When we visited Longfellow’s Wayside Inn in Sudbury Massachusetts recently for a mini-family reunion and to learn more about the Howe family who built the Inn–my brother picked up a copy of Longfellow’s Wayside Inn Cookbook.
The book, like the Inn’s kitchen, makes no attempt to recreate the Howe Tavern food of the 18th and 19th century, but rather focuses on the more modern cuisine that draws crowds to the several dining rooms at today’s Wayside Inn.
While we were there, we ate in the Main dining room, the small dining room, the Inn Keeper’s Room, and others. My favorite of all the dining spaces was “the Old Kitchen.” There you can sit near the fire and contemplate the labor involved in cooking over the open hearth. This contraption was meant to be wound up and then as it slowly unwound, it would turn a roast on a spit. The Inn has had to remove the handle because kids (and adults, too, we suspect) had a tendency to play with it.
When my brother’s family delved into their new cookbook, and chose a roast pork recipe, they did not roast their pork over the hearth using a roast turner. But that might be a possibility. Since the recipe is copyrighted, we give you his notes. Consult your own, or your library’s copy for the entire instructions for making Pork with Maple-Bourbon Glaze.
Contributed by P.W. Kaser
Here are some personal notes on the Longfellow’s Wayside Inn Cookbook‘s roast pork recipe which is a version of what we call out here in the West “Drunken Pig.”
Maple-Bourbon Pork Glaze for the roast pork recipe requires 2 cups of water, 2 cups of sugar, one tablespoon of Vermont Maple syrup, one teaspoon of maple extract, a stingy one fourth cup of Bourbon, and one tablespoon of cornstarch dissolved in cold water.
(Set enough Bourbon aside so guests can use it to toast the cook.)
Sugar and water are mixed and brought to a boil. Cornstarch is added for thickener and cooked for a few minutes. Maple syrup, maple extract, and bourbon are stirred in.
(Watch carefully not to overcook unless you want to have strange candy form in your pot.)
It is best for the cook not to consume excess mix while cooking the pork but to baste the roast judiciously and soberly as it is roasted. We used a two pound roast and it came out golden brown and delicious.
Notes and Speculations: I don’t know why in the book, Vermont maple syrup is specified. Perhaps it’s just regional loyalty. As instructed we “gilded the lily” by adding maple flavoring extract to the real maple syrup. I can’t see that this would make much difference.
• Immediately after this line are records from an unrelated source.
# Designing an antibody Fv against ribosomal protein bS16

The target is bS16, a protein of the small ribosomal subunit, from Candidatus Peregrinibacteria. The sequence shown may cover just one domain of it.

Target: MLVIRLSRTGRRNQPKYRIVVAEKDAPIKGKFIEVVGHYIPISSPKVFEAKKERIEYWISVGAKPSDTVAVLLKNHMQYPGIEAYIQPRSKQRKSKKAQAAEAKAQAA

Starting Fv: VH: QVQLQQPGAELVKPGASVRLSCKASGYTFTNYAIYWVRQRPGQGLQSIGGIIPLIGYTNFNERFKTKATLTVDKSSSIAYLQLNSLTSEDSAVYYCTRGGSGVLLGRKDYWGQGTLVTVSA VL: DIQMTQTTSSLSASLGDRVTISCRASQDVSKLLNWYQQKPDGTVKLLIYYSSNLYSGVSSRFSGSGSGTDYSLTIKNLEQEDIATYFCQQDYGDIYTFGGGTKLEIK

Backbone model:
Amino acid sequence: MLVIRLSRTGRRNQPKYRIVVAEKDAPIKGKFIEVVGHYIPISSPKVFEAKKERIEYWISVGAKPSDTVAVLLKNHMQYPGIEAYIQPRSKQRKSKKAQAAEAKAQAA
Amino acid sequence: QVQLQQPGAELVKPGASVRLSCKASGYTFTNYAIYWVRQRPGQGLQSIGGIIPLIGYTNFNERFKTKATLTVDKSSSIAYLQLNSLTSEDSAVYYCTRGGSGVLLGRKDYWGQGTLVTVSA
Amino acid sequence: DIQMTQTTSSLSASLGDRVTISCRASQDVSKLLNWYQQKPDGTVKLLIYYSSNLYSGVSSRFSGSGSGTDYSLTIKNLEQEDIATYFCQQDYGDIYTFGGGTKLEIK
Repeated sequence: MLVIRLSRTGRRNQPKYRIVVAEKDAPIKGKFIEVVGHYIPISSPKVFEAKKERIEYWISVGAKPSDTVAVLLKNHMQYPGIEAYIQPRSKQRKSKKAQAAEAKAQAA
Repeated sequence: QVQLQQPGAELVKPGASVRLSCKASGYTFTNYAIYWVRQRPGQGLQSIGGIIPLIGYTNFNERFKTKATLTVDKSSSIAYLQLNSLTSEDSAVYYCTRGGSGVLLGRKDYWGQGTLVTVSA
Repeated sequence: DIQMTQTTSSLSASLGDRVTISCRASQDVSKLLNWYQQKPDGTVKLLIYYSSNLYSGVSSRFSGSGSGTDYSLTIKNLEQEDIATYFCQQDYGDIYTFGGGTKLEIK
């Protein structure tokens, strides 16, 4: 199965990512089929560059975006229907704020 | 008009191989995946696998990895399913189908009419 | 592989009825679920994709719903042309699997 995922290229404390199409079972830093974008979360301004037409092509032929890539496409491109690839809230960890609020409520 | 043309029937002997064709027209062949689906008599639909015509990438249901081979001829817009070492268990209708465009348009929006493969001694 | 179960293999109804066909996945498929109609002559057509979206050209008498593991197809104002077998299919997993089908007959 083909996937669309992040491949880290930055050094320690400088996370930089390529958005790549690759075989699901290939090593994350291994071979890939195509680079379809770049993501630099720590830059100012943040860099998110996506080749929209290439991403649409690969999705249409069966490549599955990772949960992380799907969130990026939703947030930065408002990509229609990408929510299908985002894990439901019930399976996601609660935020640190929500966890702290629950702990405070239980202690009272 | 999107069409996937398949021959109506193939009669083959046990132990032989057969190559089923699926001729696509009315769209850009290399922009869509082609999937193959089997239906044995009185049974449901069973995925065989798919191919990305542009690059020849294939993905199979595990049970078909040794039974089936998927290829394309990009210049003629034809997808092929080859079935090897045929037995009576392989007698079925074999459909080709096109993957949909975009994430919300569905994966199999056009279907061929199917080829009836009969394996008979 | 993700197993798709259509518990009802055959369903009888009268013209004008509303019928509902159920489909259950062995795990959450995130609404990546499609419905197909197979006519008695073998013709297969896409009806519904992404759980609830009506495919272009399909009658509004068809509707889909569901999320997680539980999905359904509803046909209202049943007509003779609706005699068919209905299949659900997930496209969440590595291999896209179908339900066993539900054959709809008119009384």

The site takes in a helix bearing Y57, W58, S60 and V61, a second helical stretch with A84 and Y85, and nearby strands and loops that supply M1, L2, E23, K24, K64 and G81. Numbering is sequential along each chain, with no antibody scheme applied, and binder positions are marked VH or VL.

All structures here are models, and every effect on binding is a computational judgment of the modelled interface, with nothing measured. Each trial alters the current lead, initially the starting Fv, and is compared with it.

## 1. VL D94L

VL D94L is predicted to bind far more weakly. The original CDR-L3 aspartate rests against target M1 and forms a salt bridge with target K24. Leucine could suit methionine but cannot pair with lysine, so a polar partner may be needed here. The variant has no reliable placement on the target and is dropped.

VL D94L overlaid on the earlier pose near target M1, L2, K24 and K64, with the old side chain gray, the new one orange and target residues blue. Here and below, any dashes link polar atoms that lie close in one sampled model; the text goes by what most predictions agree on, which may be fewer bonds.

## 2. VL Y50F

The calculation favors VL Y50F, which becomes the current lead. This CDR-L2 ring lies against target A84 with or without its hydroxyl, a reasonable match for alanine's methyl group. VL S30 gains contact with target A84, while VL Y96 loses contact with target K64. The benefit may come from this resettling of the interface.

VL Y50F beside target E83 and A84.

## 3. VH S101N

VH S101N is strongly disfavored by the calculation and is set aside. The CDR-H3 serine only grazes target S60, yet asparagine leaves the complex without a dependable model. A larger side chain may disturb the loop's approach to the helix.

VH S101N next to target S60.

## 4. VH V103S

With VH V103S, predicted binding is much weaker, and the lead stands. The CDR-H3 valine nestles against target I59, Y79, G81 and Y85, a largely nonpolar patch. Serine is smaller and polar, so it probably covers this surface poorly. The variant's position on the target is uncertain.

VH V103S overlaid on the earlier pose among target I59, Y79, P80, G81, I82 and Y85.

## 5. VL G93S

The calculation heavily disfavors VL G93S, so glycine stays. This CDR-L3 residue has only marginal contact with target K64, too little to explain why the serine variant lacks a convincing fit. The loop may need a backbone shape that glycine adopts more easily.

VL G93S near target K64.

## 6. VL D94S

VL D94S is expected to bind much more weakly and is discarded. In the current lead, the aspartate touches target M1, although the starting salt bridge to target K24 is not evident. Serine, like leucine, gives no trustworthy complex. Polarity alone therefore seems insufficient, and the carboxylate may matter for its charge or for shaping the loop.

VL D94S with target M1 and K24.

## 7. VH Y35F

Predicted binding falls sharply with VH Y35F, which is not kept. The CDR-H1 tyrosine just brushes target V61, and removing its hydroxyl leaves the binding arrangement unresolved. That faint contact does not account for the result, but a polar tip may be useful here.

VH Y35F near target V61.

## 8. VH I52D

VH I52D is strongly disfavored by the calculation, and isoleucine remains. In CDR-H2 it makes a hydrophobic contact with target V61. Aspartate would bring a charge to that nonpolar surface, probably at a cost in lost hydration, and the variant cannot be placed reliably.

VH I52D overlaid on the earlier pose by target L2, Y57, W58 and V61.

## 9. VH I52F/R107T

And why is the whiskey not identified as Kentucky bourbon? I haven’t seen any record of Bourbon being commonly quaffed in the Inn’s early decades, and as a broadly distributed commercial product it doesn’t seem to have achieved fame as a uniquely Kentucky delight until the mid-to-late 19th century, but the book claims to present a blend of new and old so maple-Bourbon pork may serve as an example of the best of both eras.